## WHAT YOU NEED TO DO
When you reach the line with "User: Would S50N help or hurt?" in the records below, begin transcribing exactly and continue up to and including the line with "Designing a minibinder", leaving out every picture.

*** MATERIAL TO PROCESS

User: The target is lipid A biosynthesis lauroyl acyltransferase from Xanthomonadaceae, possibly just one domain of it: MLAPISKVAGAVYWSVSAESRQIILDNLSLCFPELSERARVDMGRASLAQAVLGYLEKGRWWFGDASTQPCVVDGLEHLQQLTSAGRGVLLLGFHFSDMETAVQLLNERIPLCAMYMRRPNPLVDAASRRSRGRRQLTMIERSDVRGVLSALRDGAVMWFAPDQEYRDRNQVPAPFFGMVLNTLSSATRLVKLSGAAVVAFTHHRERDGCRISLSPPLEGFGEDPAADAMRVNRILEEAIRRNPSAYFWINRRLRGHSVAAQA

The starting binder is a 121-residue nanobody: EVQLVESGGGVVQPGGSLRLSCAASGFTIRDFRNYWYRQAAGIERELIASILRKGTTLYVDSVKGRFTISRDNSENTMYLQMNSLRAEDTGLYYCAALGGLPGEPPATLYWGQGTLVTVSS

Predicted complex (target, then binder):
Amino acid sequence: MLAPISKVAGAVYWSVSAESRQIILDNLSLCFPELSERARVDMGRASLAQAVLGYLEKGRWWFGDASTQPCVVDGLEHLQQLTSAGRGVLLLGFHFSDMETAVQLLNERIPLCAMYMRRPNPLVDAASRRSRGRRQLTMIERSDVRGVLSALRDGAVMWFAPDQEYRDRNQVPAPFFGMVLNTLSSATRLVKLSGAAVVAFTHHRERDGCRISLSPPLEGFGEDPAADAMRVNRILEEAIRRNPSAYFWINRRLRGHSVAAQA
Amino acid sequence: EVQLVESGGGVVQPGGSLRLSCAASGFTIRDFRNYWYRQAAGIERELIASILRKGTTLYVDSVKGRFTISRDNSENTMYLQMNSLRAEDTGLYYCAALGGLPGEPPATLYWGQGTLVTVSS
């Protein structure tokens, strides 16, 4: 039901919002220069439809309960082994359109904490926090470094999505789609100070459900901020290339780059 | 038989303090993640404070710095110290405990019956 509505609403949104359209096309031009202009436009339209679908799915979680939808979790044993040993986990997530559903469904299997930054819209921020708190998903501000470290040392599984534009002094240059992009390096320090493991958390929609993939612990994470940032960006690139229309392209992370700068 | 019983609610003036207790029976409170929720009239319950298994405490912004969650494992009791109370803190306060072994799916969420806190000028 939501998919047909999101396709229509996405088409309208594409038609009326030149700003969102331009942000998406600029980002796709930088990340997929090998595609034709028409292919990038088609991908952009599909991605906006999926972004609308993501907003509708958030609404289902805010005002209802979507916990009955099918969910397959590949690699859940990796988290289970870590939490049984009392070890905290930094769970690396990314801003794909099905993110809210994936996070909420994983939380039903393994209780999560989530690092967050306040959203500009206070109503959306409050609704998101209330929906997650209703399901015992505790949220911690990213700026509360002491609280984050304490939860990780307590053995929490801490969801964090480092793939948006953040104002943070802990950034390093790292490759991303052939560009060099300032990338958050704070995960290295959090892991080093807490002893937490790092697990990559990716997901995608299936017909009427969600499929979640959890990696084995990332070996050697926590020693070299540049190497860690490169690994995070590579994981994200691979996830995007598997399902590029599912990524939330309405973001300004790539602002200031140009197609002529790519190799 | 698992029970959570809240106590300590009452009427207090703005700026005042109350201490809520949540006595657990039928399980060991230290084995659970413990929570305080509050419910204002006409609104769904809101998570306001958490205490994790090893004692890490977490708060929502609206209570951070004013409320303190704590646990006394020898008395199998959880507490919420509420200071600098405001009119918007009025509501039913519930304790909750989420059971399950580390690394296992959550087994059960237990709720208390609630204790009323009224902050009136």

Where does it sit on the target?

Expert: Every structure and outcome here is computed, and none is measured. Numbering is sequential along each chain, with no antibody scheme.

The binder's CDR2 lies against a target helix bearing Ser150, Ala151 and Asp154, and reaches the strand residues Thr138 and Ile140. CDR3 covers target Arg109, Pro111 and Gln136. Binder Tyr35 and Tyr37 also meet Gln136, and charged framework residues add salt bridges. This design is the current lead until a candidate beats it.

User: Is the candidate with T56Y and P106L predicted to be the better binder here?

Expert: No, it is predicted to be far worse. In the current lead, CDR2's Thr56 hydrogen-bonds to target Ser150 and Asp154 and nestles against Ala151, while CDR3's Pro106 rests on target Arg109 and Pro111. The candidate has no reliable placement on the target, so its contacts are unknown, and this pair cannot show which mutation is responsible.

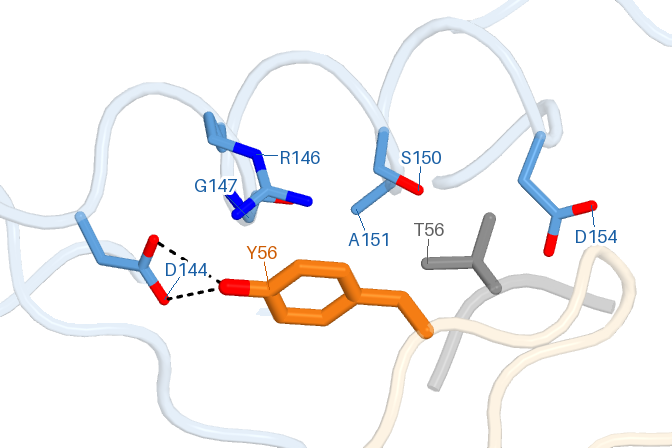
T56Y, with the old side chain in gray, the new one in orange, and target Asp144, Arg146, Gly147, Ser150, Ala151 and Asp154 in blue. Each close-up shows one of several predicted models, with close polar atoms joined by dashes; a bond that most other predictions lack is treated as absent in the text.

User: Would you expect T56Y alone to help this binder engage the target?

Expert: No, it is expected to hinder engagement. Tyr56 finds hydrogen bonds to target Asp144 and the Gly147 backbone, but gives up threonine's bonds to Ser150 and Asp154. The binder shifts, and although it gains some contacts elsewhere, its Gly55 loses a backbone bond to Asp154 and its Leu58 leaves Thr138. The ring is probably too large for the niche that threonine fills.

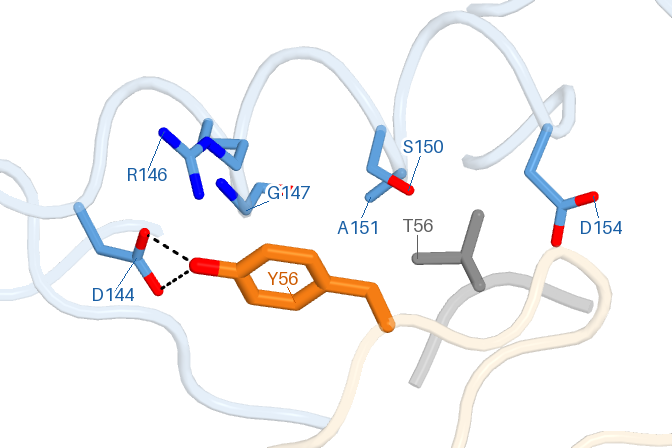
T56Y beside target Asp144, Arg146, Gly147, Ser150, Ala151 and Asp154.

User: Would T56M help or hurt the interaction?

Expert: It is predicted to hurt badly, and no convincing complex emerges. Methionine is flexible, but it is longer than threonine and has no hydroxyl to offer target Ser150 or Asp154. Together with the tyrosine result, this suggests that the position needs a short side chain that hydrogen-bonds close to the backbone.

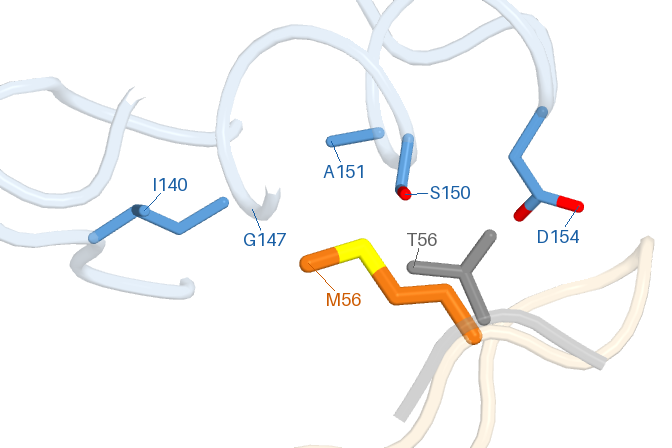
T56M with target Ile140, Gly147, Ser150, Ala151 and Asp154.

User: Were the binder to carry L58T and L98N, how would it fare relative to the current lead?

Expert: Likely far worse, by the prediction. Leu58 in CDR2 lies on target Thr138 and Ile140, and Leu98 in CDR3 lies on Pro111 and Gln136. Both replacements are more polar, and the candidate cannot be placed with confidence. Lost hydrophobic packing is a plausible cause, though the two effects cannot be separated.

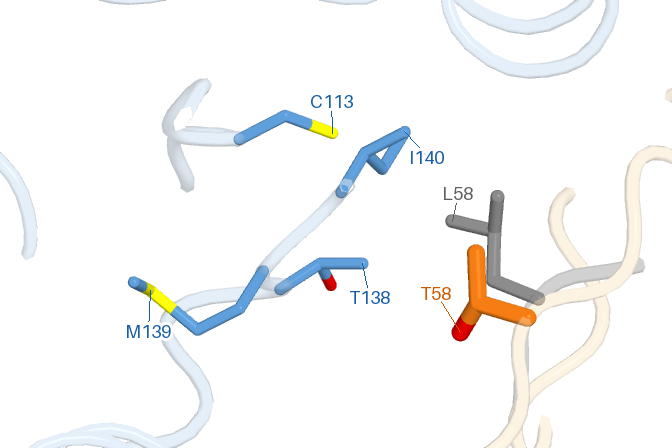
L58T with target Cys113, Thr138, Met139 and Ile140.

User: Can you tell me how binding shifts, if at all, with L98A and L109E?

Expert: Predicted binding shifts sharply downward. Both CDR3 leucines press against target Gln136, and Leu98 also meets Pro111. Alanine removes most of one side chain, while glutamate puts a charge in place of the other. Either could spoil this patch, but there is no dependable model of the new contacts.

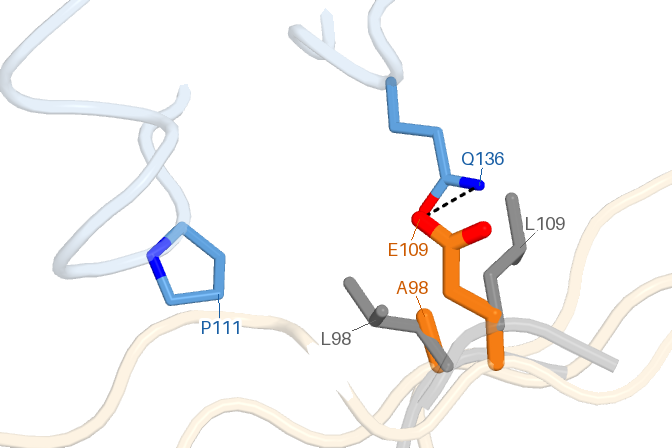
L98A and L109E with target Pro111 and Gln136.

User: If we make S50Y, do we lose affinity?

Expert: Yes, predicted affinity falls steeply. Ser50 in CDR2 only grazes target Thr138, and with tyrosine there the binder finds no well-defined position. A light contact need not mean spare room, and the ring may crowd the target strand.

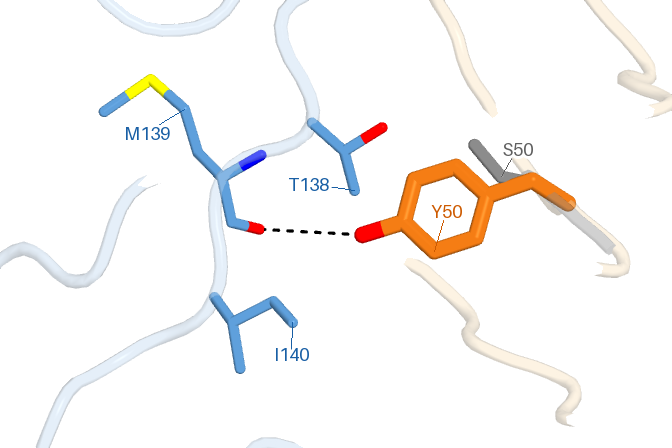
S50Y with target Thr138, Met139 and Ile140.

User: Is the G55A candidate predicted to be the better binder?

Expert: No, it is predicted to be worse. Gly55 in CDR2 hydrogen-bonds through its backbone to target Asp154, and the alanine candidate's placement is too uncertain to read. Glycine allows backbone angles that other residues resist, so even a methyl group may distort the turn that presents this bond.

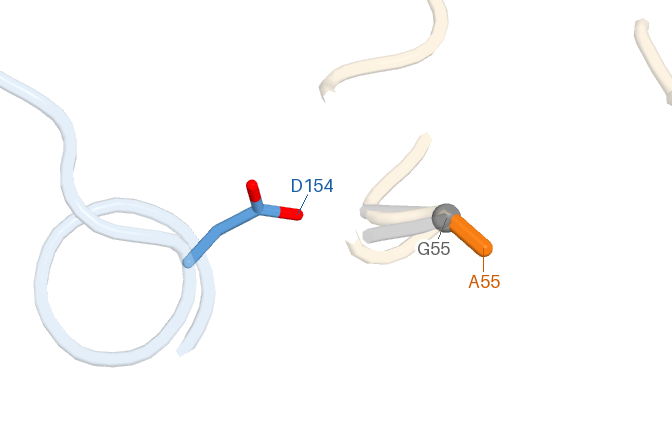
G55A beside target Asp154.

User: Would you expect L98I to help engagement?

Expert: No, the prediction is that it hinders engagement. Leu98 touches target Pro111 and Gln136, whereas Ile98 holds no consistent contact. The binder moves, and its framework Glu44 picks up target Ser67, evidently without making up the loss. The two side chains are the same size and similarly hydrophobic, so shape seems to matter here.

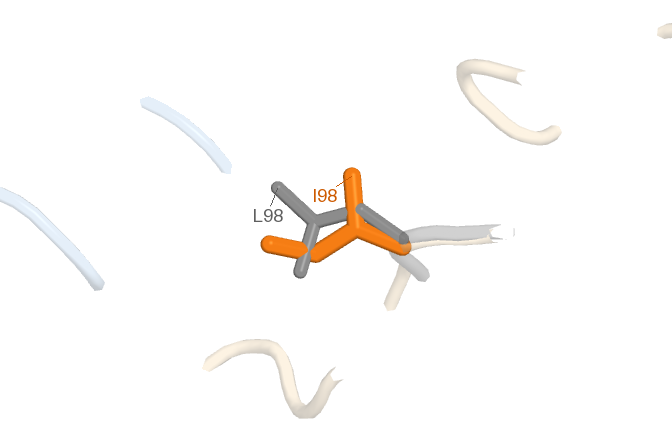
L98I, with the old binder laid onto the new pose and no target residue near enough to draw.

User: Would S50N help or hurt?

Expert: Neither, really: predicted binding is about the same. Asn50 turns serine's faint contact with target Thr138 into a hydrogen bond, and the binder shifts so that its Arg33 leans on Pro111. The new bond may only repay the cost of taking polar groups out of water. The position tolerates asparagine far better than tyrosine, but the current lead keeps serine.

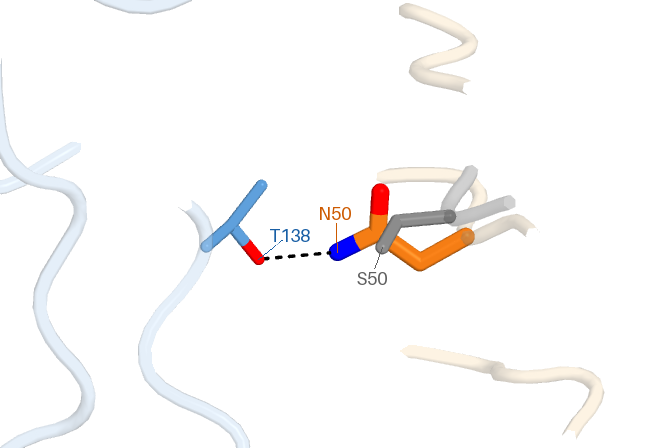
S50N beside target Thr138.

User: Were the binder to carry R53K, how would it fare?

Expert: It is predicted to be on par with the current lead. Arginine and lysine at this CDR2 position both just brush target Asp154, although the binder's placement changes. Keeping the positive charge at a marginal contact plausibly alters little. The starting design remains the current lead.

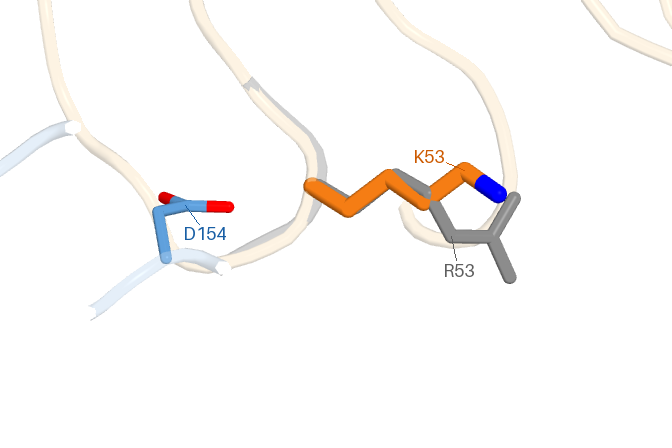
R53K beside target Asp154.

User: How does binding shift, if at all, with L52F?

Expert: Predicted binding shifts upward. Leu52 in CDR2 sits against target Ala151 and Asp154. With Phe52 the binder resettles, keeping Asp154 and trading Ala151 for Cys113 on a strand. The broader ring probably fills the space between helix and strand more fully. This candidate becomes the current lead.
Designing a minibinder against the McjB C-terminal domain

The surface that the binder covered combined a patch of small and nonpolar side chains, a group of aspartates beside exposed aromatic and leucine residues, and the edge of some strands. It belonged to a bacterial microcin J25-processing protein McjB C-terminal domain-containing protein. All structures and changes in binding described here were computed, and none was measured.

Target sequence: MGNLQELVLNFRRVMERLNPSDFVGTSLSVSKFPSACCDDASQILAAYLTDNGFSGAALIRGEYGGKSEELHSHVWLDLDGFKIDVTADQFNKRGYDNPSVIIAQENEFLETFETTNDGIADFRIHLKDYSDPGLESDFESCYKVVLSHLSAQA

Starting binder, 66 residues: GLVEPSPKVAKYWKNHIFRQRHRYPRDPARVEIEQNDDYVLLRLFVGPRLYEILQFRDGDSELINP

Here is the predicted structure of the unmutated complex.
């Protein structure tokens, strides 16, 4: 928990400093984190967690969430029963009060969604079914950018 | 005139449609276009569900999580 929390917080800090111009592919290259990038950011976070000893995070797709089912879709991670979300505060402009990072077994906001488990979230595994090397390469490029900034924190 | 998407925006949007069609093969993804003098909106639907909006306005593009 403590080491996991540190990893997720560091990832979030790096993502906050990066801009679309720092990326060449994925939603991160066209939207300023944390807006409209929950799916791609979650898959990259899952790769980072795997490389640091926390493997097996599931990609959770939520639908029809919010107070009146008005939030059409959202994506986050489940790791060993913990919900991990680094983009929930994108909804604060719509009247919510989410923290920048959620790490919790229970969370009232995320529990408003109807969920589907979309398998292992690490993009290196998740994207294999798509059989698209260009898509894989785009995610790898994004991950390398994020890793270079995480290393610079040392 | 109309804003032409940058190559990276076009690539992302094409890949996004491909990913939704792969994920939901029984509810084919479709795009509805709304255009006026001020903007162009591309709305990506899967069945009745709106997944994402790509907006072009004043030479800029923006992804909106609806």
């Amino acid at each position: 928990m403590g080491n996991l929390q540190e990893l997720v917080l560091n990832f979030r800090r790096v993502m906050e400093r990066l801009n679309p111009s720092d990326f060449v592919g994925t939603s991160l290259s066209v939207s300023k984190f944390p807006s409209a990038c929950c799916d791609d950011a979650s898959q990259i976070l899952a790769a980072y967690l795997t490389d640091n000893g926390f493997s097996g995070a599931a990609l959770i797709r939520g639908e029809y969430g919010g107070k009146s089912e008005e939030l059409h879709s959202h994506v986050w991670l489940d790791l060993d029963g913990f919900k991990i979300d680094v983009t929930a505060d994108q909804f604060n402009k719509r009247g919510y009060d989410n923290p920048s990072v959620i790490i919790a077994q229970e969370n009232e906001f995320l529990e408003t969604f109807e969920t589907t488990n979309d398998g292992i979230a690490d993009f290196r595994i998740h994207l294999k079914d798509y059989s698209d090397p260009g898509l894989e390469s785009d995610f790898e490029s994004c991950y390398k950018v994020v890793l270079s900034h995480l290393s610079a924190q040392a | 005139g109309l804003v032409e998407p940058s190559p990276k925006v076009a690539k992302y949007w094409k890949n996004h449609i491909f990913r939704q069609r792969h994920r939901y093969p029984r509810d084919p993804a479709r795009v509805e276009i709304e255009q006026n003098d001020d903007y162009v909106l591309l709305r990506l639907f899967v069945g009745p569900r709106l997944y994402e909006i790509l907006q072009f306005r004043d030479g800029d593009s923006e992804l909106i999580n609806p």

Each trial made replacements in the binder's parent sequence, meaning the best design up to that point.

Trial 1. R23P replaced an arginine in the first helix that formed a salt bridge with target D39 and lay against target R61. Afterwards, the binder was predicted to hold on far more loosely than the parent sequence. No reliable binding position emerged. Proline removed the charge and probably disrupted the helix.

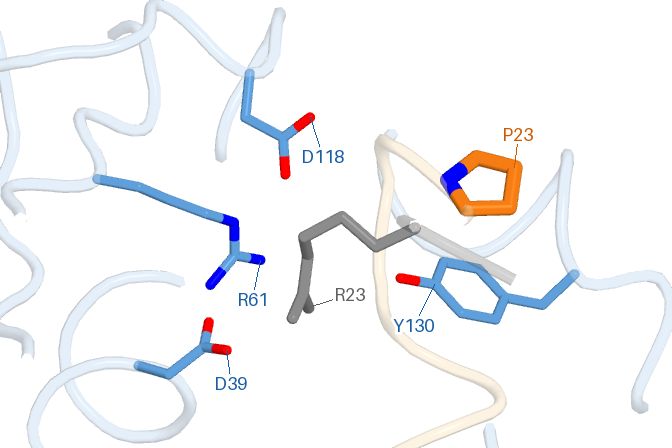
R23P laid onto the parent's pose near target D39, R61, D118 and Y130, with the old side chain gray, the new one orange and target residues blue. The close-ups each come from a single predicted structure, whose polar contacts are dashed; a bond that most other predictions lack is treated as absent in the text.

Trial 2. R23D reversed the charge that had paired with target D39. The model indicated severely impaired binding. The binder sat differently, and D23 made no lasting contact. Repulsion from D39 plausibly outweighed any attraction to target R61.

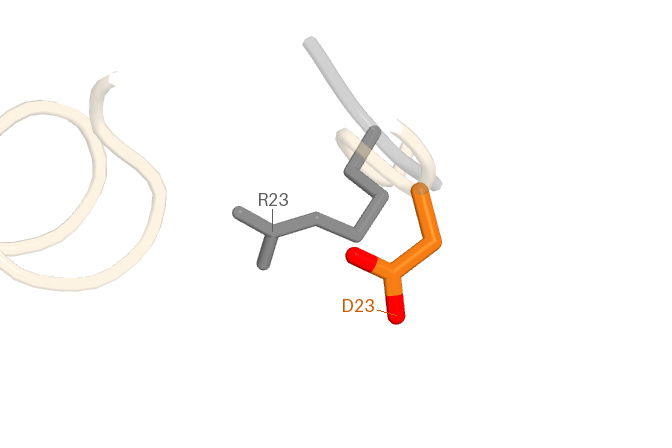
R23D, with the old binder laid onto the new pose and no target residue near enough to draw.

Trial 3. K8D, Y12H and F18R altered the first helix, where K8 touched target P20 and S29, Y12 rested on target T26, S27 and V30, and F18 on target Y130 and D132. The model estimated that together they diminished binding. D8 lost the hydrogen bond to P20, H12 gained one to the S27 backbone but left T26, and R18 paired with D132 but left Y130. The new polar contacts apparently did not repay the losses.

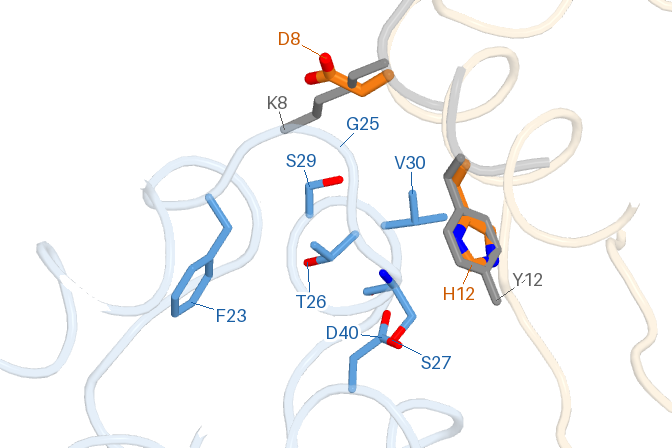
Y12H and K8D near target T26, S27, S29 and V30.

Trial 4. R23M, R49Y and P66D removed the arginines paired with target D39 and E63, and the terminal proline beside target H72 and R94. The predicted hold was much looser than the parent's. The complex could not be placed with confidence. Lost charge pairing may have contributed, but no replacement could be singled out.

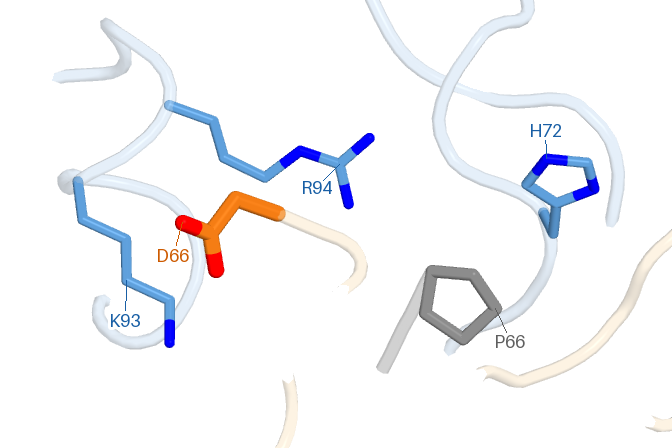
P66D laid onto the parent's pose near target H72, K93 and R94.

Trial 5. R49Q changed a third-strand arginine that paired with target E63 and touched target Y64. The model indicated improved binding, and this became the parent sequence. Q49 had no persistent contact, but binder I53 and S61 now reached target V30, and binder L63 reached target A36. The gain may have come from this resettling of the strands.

******

## OUTPUT BELOW
User: Would S50N help or hurt?

Expert: Neither, really: predicted binding is about the same. Asn50 turns serine's faint contact with target Thr138 into a hydrogen bond, and the binder shifts so that its Arg33 leans on Pro111. The new bond may only repay the cost of taking polar groups out of water. The position tolerates asparagine far better than tyrosine, but the current lead keeps serine.

S50N beside target Thr138.

User: Were the binder to carry R53K, how would it fare?

Expert: It is predicted to be on par with the current lead. Arginine and lysine at this CDR2 position both just brush target Asp154, although the binder's placement changes. Keeping the positive charge at a marginal contact plausibly alters little. The starting design remains the current lead.

R53K beside target Asp154.

User: How does binding shift, if at all, with L52F?

Expert: Predicted binding shifts upward. Leu52 in CDR2 sits against target Ala151 and Asp154. With Phe52 the binder resettles, keeping Asp154 and trading Ala151 for Cys113 on a strand. The broader ring probably fills the space between helix and strand more fully. This candidate becomes the current lead.
Designing a minibinder against the McjB C-terminal domain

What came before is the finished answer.